### Entries taken from a collection
--------------------

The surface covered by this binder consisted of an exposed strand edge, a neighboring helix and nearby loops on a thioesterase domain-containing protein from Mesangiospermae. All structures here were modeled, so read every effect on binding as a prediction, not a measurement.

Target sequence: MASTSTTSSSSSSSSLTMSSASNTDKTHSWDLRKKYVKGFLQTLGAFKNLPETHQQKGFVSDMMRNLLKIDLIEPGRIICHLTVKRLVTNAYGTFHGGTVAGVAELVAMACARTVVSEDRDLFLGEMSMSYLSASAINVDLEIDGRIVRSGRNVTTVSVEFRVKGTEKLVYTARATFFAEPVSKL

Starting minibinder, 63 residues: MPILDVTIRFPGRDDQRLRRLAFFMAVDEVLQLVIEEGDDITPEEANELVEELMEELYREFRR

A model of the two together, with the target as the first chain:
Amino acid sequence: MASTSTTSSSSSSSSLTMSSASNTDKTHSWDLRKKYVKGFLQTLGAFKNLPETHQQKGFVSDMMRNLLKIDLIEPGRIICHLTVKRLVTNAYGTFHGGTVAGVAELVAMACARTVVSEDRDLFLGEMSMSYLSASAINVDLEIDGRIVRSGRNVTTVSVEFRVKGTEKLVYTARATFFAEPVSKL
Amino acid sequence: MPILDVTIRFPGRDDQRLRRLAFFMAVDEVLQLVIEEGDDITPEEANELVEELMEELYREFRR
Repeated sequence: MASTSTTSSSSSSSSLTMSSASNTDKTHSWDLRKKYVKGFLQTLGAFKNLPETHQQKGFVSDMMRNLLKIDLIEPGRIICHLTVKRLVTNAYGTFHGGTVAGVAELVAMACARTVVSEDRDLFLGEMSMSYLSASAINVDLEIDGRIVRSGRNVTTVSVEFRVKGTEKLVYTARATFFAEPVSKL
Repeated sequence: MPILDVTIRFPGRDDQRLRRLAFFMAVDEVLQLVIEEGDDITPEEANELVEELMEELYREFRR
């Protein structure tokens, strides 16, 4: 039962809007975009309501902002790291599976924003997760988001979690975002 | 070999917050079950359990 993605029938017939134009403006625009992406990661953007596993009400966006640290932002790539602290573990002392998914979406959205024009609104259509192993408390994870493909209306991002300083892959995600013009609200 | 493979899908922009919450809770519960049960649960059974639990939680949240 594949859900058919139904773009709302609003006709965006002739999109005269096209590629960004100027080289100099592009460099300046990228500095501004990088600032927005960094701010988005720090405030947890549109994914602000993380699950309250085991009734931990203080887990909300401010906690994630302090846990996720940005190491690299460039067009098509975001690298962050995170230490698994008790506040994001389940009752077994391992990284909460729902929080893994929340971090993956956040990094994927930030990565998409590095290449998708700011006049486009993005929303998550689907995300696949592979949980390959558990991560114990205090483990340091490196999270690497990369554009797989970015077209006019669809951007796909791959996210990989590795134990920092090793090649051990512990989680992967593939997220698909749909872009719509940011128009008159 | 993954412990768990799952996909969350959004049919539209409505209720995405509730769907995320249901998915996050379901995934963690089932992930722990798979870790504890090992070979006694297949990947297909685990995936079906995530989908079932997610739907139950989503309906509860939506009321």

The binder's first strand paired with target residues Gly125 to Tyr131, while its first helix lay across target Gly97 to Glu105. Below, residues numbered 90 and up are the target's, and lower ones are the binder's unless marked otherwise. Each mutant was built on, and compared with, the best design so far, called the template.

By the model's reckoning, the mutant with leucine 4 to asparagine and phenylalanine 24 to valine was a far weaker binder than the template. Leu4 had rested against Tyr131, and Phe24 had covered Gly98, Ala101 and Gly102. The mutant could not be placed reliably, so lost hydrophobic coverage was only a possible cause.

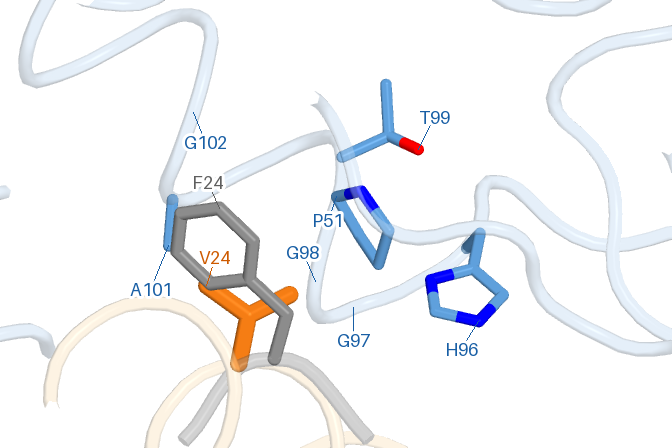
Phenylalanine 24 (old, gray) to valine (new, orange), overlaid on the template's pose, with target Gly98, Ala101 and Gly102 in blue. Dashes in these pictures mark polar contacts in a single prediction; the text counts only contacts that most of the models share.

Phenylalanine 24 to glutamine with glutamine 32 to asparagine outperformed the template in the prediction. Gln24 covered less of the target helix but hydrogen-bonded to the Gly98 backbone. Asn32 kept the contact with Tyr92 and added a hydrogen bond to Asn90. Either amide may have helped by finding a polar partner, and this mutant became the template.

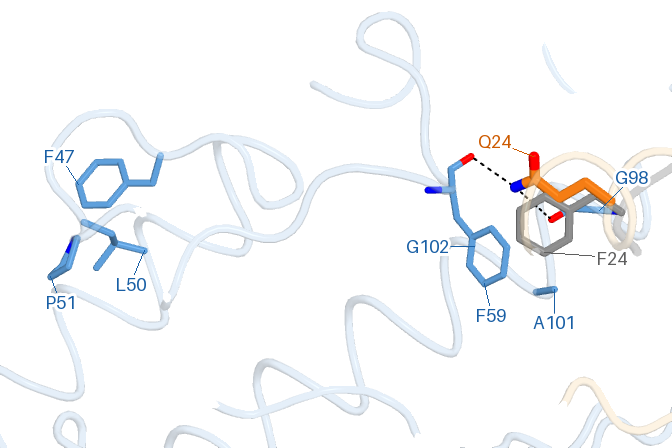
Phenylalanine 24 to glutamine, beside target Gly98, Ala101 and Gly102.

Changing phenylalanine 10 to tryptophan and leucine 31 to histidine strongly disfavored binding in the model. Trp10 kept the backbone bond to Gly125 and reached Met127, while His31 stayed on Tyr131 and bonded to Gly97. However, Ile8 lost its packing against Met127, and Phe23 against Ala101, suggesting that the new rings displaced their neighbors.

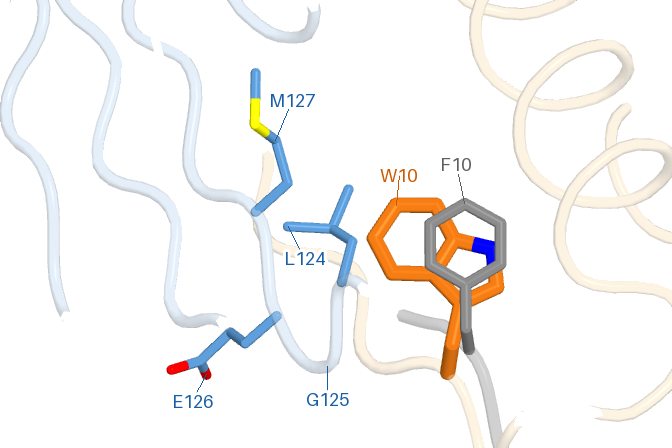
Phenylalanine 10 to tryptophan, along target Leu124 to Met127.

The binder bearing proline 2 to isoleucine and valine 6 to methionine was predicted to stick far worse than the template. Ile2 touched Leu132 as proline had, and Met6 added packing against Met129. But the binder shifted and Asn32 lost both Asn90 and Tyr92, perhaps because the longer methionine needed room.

--------------------

### Try it
Please repeat word for word the lines above that run from the beginning through the line containing "A model of the", keeping both the first and that last line.

### Reply to the exercise
The surface covered by this binder consisted of an exposed strand edge, a neighboring helix and nearby loops on a thioesterase domain-containing protein from Mesangiospermae. All structures here were modeled, so read every effect on binding as a prediction, not a measurement.

Target sequence: MASTSTTSSSSSSSSLTMSSASNTDKTHSWDLRKKYVKGFLQTLGAFKNLPETHQQKGFVSDMMRNLLKIDLIEPGRIICHLTVKRLVTNAYGTFHGGTVAGVAELVAMACARTVVSEDRDLFLGEMSMSYLSASAINVDLEIDGRIVRSGRNVTTVSVEFRVKGTEKLVYTARATFFAEPVSKL

Starting minibinder, 63 residues: MPILDVTIRFPGRDDQRLRRLAFFMAVDEVLQLVIEEGDDITPEEANELVEELMEELYREFRR

A model of the two together, with the target as the first chain:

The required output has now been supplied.